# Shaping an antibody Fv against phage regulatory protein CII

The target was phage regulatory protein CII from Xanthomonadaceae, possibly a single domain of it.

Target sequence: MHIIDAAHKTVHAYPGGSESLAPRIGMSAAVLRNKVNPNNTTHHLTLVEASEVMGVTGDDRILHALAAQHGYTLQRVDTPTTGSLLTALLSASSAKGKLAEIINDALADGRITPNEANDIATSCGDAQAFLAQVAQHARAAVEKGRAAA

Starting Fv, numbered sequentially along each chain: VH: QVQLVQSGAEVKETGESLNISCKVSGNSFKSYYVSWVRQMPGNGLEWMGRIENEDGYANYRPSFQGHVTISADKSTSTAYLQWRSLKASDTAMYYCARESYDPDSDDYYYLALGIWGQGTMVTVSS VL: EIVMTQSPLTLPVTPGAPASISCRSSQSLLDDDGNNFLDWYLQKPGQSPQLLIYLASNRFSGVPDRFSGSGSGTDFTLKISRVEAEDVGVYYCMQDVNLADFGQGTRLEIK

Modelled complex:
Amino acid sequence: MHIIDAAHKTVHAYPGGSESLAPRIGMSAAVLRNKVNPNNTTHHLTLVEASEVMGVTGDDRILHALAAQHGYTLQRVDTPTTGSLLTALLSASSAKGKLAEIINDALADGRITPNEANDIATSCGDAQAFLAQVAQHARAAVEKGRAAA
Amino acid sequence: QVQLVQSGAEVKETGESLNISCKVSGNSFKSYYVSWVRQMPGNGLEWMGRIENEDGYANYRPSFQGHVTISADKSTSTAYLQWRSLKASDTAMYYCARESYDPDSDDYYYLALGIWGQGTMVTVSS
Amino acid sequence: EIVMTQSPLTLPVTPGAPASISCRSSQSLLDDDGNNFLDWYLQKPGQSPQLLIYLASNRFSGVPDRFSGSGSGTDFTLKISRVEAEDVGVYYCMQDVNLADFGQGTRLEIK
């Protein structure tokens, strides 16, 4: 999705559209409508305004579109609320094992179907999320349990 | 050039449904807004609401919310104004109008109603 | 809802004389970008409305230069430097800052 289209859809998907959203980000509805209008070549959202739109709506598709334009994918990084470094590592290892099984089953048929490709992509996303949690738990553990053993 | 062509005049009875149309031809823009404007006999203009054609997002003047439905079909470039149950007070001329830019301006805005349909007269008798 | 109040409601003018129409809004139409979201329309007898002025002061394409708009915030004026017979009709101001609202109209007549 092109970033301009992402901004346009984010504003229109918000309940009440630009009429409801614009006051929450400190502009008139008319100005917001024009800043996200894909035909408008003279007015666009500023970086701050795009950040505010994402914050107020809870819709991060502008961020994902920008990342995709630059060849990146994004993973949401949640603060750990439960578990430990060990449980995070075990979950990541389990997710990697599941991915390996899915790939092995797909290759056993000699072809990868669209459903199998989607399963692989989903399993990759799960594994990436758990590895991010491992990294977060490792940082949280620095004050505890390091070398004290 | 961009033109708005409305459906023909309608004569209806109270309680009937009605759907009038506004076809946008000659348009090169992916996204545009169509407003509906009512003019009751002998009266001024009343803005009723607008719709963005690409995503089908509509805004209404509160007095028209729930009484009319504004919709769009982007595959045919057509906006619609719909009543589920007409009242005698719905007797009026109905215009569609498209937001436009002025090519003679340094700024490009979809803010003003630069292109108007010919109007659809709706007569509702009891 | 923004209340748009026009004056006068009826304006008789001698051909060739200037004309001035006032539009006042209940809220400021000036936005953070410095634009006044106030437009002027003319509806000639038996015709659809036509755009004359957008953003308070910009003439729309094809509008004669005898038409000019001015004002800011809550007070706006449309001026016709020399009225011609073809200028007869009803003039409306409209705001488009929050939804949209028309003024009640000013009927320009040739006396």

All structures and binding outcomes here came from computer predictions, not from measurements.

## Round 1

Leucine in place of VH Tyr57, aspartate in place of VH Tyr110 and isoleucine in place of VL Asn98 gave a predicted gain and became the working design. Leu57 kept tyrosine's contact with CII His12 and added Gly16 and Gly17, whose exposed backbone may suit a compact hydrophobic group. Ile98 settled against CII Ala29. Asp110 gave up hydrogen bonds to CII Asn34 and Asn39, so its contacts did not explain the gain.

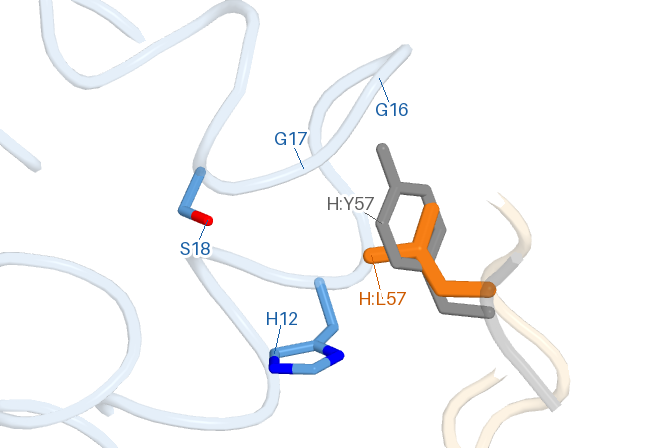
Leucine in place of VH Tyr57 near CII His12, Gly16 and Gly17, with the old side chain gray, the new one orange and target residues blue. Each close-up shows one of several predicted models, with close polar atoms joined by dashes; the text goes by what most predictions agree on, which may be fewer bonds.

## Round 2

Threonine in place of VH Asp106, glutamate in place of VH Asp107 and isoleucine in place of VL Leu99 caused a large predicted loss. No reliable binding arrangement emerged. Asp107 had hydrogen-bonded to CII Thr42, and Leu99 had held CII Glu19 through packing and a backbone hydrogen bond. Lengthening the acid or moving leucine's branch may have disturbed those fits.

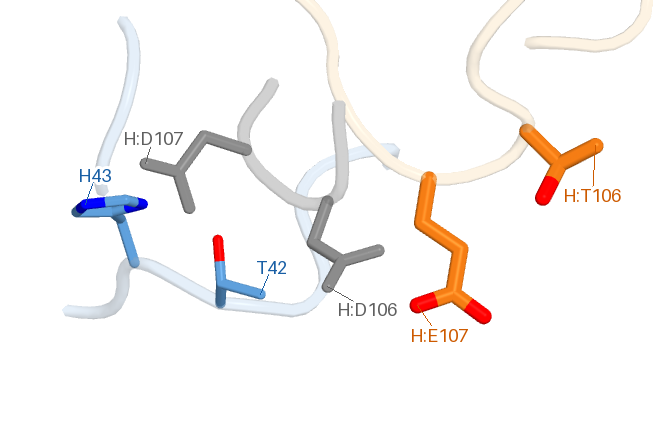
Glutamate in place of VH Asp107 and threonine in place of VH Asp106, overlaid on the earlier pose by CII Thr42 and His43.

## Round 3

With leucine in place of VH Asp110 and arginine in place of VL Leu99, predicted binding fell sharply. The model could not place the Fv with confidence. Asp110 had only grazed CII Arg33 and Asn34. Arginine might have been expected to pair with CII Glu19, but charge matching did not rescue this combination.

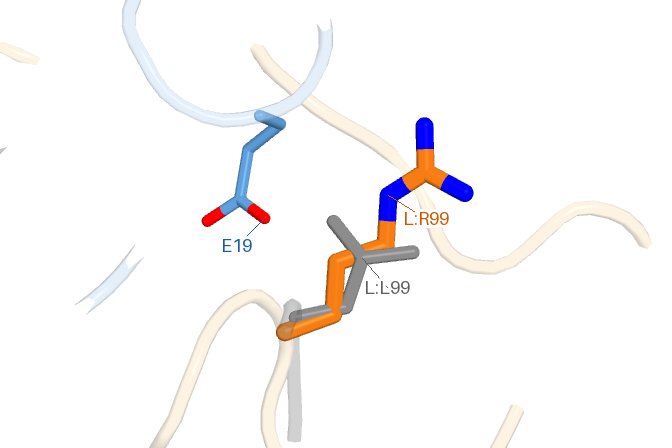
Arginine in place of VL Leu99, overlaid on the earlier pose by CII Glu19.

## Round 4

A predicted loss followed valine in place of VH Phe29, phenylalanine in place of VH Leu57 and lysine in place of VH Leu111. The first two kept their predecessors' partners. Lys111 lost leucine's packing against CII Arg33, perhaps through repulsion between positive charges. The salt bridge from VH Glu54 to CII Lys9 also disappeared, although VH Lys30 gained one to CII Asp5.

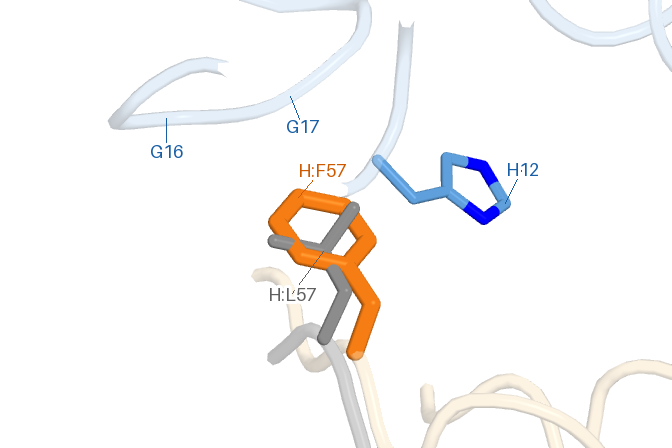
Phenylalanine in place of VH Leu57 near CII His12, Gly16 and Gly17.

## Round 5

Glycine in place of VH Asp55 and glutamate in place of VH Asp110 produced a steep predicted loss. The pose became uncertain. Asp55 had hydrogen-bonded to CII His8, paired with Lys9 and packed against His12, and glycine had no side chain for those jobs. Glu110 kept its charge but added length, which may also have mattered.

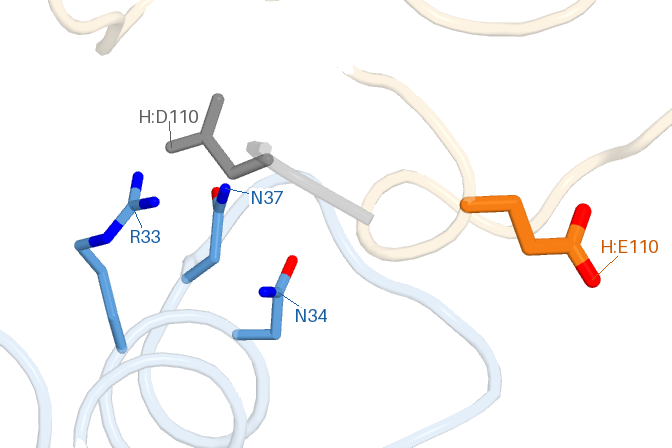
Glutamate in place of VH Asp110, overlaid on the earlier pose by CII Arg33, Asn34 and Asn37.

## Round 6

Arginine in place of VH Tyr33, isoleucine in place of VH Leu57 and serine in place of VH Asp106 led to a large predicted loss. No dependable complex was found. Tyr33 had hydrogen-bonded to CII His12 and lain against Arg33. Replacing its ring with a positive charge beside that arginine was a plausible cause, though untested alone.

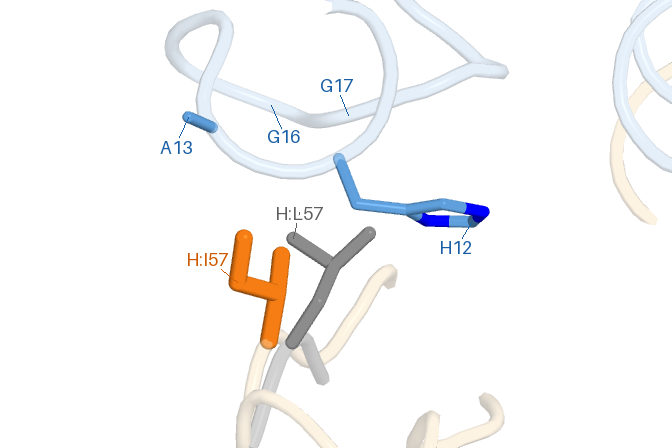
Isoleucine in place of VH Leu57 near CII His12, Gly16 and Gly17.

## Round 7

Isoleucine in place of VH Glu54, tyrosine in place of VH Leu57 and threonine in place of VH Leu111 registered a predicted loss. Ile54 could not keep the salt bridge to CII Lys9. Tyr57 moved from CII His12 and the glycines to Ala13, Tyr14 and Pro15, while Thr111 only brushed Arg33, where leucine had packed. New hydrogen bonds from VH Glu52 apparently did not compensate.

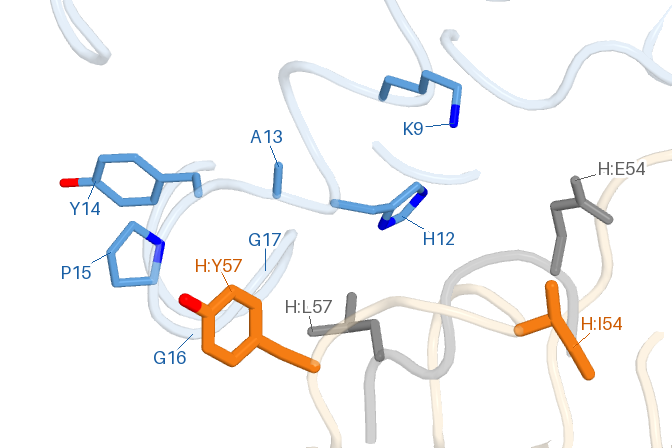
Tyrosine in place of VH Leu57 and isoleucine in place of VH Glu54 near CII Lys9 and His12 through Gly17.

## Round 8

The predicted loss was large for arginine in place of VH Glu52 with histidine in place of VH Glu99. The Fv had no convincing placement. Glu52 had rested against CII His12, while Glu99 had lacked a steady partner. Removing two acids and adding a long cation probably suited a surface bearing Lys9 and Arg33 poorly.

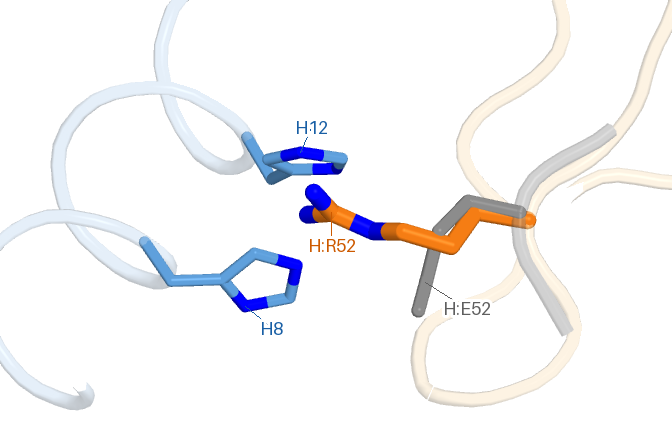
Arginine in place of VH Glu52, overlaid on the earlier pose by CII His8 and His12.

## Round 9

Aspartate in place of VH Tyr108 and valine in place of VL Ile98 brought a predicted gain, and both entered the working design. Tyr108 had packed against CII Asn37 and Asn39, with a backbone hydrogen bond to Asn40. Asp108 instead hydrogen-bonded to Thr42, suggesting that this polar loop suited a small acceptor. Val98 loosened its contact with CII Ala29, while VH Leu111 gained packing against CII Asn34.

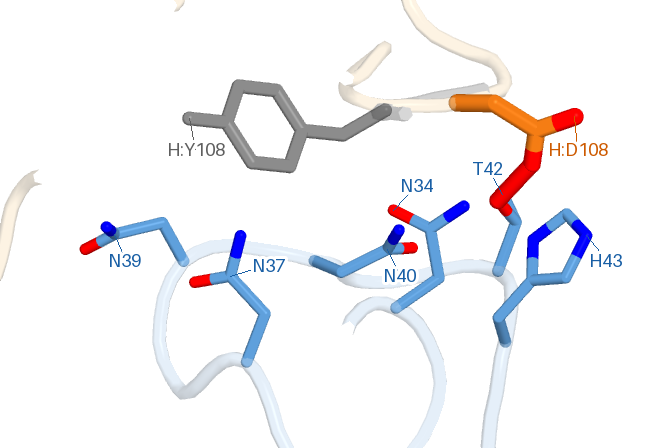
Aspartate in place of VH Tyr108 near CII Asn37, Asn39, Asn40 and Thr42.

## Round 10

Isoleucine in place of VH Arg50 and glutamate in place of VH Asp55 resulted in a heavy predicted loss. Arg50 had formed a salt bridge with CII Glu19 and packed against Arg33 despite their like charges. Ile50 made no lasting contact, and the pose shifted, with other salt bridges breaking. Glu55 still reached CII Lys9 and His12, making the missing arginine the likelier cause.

----------------

## Assignment
The line with "Aspartate in place of VH Tyr108 near" through the last line of the data: write these out exactly, and no others.

## Written answer
Aspartate in place of VH Tyr108 near CII Asn37, Asn39, Asn40 and Thr42.

## Round 10

Isoleucine in place of VH Arg50 and glutamate in place of VH Asp55 resulted in a heavy predicted loss. Arg50 had formed a salt bridge with CII Glu19 and packed against Arg33 despite their like charges. Ile50 made no lasting contact, and the pose shifted, with other salt bridges breaking. Glu55 still reached CII Lys9 and His12, making the missing arginine the likelier cause.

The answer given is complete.